══ Input material ══

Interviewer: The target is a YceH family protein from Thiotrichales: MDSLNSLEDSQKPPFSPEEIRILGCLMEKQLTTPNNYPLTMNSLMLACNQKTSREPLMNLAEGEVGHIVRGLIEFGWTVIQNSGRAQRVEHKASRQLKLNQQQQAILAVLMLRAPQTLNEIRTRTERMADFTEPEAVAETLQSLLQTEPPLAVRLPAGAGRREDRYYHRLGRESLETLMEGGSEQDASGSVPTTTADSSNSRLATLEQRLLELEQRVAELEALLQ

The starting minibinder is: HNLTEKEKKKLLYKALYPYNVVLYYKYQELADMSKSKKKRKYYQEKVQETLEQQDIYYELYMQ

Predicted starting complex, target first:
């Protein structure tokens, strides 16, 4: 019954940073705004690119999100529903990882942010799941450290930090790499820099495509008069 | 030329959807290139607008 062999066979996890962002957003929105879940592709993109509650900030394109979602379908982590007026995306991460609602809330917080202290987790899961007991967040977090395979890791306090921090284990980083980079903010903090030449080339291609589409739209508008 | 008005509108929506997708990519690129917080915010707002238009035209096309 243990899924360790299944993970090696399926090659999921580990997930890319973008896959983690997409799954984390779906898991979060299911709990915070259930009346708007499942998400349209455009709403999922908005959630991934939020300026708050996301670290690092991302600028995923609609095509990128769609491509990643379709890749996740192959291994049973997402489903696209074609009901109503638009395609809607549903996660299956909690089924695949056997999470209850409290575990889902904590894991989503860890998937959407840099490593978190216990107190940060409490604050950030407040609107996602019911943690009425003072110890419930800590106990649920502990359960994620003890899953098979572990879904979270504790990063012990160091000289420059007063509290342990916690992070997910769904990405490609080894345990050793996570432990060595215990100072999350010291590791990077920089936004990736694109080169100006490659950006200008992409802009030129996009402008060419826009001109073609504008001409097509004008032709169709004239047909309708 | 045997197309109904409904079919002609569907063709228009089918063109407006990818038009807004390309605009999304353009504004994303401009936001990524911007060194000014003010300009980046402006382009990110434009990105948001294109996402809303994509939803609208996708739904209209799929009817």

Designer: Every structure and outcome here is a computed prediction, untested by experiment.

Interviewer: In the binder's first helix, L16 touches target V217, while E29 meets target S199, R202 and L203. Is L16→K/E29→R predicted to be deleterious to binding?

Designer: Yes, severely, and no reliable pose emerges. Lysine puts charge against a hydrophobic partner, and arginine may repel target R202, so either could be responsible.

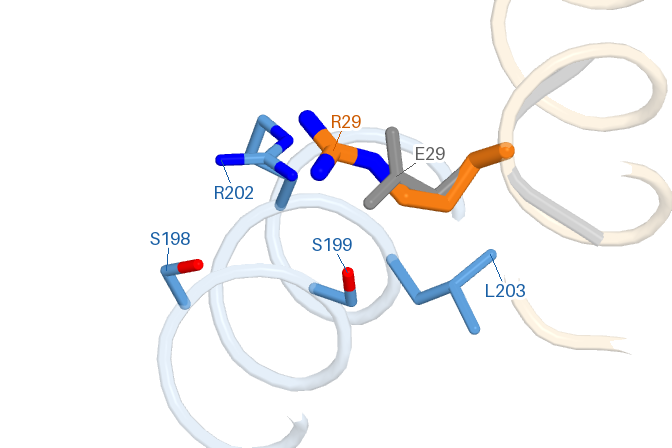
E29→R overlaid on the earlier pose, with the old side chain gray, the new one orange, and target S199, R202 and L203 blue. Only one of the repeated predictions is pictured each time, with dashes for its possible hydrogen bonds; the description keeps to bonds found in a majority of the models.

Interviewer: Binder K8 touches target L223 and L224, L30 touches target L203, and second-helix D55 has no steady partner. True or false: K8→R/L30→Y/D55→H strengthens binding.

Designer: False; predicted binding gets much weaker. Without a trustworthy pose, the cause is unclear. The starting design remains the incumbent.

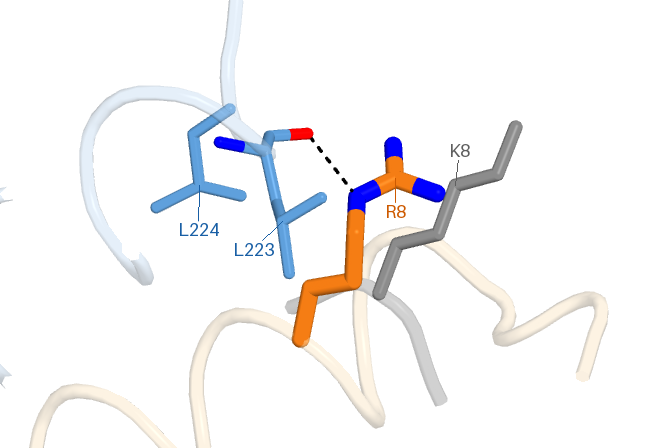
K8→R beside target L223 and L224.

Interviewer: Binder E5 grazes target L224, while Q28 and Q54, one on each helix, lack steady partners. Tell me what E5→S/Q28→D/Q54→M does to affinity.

═══

*Task details*
Show all lines from the records above where the word "each" occurs.

*Answer area*
E29→R overlaid on the earlier pose, with the old side chain gray, the new one orange, and target S199, R202 and L203 blue. Only one of the repeated predictions is pictured each time, with dashes for its possible hydrogen bonds; the description keeps to bonds found in a majority of the models.
Interviewer: Binder E5 grazes target L224, while Q28 and Q54, one on each helix, lack steady partners. Tell me what E5→S/Q28→D/Q54→M does to affinity.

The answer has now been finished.